## Work instructions
Pick the lines holding the string "CooT" out of the records and copy them.

(Extracted records)
|---|

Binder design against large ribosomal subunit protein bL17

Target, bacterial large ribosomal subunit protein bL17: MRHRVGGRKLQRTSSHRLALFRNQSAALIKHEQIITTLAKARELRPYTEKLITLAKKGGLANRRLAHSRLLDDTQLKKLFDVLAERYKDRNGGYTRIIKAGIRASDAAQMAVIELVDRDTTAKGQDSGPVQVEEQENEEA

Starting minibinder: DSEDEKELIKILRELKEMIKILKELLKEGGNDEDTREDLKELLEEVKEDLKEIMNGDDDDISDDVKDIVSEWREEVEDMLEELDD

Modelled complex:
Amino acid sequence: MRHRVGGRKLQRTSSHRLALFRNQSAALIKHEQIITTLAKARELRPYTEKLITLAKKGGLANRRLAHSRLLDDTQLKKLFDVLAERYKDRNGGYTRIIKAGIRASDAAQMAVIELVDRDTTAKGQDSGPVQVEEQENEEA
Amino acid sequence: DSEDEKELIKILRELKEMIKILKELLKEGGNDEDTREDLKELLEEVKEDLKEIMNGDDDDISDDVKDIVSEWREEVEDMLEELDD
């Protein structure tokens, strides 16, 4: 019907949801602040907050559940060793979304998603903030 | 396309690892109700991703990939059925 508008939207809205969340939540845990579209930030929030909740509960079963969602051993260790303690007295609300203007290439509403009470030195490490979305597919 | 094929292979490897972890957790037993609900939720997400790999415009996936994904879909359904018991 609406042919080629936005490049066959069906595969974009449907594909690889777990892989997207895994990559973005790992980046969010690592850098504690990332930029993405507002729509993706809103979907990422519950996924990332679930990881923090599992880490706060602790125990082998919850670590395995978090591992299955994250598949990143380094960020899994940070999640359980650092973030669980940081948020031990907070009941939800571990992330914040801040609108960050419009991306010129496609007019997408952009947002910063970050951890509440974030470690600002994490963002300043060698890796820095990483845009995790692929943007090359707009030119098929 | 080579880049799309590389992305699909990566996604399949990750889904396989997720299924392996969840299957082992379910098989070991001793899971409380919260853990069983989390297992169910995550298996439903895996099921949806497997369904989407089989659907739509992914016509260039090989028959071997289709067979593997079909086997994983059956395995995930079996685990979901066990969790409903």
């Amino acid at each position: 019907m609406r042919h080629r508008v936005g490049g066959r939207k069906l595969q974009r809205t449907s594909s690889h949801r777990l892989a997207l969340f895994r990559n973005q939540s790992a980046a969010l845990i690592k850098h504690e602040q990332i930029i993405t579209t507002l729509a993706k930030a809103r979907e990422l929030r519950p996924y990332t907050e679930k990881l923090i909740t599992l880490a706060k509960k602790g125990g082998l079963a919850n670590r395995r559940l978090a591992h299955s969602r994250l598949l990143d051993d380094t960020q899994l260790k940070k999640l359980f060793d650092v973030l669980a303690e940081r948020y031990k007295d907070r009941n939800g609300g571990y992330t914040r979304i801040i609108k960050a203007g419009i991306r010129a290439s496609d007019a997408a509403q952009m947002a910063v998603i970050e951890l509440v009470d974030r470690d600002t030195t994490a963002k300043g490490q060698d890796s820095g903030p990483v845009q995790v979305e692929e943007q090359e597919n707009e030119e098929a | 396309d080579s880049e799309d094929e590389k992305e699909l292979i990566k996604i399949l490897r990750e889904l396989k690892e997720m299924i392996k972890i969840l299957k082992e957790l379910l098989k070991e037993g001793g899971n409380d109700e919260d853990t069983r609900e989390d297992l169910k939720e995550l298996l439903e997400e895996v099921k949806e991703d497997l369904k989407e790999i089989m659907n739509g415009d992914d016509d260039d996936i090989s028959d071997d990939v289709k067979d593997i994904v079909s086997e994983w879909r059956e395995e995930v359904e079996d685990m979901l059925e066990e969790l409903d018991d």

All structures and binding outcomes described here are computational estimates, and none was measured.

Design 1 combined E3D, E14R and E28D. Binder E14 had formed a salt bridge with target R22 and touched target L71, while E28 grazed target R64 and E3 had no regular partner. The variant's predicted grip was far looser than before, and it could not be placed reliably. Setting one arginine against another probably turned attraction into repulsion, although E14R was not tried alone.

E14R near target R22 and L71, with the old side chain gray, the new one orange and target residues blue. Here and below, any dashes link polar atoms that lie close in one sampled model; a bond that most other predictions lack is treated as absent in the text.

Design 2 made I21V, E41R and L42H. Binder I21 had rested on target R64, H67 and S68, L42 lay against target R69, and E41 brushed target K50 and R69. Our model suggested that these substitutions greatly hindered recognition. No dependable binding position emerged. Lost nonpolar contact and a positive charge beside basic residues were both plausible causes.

|---|

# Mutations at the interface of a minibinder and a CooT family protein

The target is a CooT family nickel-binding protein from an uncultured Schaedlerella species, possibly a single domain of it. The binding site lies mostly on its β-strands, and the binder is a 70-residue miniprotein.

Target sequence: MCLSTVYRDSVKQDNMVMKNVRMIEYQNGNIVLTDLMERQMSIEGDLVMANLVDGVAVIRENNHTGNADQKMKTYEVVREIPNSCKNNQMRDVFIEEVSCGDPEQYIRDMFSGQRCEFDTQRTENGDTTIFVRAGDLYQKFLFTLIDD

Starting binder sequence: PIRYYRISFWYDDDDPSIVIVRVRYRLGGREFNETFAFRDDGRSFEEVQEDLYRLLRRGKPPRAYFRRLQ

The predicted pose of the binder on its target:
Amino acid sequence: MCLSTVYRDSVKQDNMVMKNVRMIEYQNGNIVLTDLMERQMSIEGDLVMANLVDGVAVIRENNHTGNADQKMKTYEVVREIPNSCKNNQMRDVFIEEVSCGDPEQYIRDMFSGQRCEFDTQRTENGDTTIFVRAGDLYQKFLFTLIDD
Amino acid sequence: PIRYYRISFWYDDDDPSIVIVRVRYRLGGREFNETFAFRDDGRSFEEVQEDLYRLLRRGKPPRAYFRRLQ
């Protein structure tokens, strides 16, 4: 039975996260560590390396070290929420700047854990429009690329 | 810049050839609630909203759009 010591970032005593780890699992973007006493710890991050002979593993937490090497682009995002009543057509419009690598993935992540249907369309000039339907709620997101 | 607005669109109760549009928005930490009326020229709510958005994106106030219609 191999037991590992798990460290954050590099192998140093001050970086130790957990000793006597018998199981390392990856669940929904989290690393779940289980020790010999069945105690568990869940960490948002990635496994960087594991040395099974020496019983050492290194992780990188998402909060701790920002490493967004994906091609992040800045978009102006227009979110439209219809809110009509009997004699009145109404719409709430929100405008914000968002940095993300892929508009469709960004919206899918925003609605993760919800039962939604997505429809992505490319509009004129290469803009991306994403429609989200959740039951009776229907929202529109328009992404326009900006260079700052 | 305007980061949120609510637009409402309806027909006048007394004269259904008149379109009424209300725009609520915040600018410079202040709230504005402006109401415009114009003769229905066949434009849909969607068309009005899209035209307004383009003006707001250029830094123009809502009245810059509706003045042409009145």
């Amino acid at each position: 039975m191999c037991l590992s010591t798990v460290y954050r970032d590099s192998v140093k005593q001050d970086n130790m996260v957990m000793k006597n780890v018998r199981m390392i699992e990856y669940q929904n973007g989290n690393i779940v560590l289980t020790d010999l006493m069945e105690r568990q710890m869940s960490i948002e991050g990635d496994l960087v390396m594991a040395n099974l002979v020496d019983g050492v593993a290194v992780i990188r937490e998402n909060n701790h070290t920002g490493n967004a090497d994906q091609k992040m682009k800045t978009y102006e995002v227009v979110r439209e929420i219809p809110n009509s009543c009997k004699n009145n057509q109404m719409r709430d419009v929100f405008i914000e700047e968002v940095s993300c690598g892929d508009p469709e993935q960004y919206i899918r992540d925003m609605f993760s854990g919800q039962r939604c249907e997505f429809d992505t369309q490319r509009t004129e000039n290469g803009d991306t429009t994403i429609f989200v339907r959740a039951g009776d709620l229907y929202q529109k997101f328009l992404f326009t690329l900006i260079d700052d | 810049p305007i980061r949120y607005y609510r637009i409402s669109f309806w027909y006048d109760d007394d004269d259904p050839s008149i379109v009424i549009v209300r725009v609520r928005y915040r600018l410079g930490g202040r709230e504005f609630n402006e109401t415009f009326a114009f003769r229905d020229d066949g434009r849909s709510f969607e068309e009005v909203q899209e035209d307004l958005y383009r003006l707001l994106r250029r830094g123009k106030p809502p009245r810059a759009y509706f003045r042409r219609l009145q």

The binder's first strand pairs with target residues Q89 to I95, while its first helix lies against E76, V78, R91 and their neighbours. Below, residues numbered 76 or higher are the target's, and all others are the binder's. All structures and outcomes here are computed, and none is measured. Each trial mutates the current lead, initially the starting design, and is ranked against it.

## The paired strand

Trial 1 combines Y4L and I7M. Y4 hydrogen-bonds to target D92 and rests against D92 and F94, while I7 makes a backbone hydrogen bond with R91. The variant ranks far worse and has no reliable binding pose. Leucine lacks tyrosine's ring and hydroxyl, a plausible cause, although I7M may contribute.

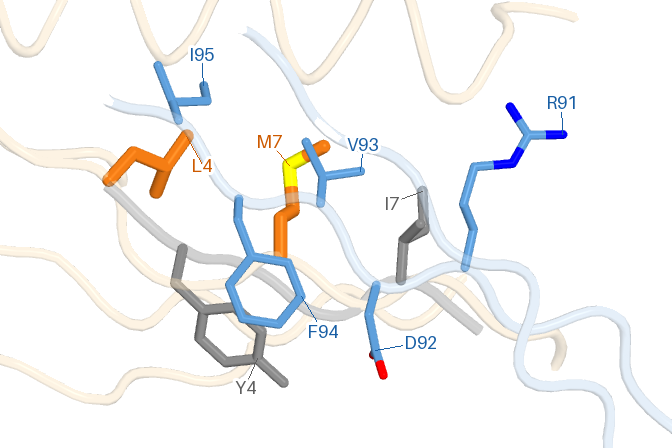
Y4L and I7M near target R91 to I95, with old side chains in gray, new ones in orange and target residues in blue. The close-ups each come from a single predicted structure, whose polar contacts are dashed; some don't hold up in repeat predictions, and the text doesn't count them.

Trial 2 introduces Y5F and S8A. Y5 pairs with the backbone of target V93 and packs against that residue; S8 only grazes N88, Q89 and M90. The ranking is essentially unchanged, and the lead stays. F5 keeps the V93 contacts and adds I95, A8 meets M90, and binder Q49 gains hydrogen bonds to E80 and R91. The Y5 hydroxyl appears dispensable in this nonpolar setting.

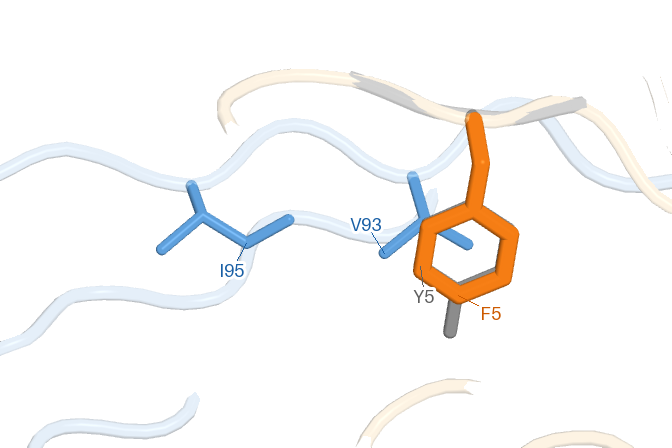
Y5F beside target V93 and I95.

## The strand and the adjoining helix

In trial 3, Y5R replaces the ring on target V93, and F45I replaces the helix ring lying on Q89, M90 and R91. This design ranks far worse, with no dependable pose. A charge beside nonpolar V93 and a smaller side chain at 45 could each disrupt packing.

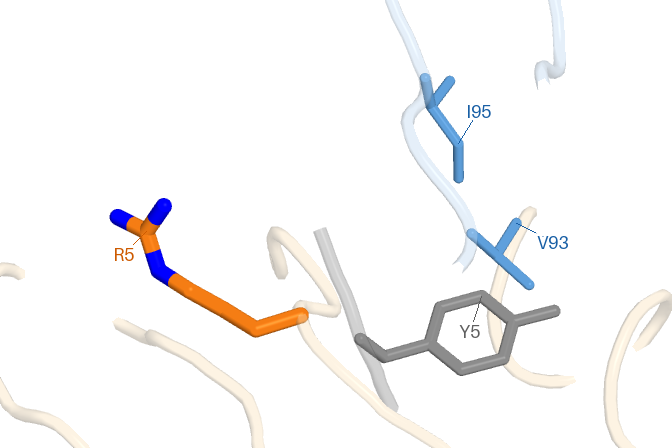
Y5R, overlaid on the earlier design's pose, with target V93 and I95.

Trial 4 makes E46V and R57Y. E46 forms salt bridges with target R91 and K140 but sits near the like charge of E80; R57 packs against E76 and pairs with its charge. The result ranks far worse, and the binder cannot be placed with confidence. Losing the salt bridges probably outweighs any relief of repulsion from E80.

|---|

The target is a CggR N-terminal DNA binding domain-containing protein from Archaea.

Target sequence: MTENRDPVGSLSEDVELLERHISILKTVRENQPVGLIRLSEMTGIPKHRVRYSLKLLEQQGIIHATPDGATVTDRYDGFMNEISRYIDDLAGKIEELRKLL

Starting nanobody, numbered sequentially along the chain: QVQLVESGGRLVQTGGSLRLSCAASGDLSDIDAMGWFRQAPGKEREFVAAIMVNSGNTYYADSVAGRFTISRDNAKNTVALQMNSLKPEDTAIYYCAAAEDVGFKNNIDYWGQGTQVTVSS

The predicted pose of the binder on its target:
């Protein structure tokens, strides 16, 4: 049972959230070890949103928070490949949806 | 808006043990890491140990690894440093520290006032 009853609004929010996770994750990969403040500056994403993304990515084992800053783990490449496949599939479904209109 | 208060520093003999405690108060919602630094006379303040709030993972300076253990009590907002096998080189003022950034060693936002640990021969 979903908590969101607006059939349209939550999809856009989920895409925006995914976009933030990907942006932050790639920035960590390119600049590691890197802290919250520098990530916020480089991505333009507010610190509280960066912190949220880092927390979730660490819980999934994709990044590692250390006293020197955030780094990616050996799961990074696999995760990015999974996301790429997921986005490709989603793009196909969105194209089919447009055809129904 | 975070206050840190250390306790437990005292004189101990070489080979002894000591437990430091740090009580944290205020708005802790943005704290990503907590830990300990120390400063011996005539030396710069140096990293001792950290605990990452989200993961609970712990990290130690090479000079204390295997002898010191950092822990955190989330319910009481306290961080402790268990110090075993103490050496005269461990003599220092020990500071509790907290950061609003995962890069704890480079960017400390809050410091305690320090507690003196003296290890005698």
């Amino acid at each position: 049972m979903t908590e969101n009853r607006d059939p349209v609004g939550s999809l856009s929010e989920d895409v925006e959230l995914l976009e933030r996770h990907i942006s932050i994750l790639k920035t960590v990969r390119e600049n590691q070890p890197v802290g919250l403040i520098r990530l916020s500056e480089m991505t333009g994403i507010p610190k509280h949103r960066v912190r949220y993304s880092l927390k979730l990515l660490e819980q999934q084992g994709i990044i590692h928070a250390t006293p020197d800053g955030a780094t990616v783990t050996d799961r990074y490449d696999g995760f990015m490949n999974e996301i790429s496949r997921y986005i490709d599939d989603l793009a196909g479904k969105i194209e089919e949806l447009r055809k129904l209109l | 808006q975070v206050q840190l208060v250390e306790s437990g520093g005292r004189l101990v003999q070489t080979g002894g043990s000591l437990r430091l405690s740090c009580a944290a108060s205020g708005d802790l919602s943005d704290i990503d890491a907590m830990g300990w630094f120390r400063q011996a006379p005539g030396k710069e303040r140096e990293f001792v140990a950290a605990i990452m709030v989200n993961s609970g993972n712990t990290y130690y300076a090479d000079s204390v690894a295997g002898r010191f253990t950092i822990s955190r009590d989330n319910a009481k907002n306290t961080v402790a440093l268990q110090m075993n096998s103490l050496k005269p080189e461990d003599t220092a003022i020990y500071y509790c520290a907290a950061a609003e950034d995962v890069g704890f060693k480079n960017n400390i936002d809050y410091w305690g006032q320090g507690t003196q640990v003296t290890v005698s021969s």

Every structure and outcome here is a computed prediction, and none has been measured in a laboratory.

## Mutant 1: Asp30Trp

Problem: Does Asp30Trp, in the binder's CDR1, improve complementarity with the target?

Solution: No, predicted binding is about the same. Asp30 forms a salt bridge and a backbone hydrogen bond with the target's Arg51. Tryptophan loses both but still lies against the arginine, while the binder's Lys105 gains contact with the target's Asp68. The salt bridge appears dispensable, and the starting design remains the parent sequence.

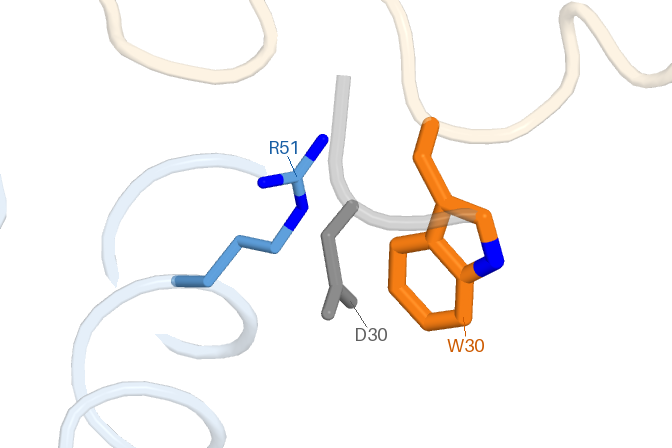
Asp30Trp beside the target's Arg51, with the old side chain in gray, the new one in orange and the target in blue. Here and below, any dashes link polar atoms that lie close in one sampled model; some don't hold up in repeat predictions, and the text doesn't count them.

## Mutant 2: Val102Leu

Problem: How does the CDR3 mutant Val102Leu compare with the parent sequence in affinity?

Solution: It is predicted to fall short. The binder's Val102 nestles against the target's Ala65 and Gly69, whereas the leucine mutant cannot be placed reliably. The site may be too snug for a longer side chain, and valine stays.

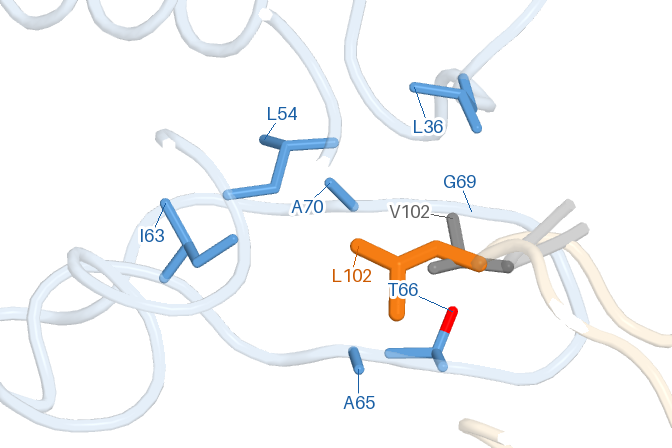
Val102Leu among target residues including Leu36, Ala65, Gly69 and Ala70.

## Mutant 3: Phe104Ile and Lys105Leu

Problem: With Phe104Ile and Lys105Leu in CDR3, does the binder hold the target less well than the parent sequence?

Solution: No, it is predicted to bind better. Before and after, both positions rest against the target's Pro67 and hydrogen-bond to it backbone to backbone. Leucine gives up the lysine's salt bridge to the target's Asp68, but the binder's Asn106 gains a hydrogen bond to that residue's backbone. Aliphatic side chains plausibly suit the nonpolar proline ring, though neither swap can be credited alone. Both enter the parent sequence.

|---|

## Exercise output
# Mutations at the interface of a minibinder and a CooT family protein
The target is a CooT family nickel-binding protein from an uncultured Schaedlerella species, possibly a single domain of it. The binding site lies mostly on its β-strands, and the binder is a 70-residue miniprotein.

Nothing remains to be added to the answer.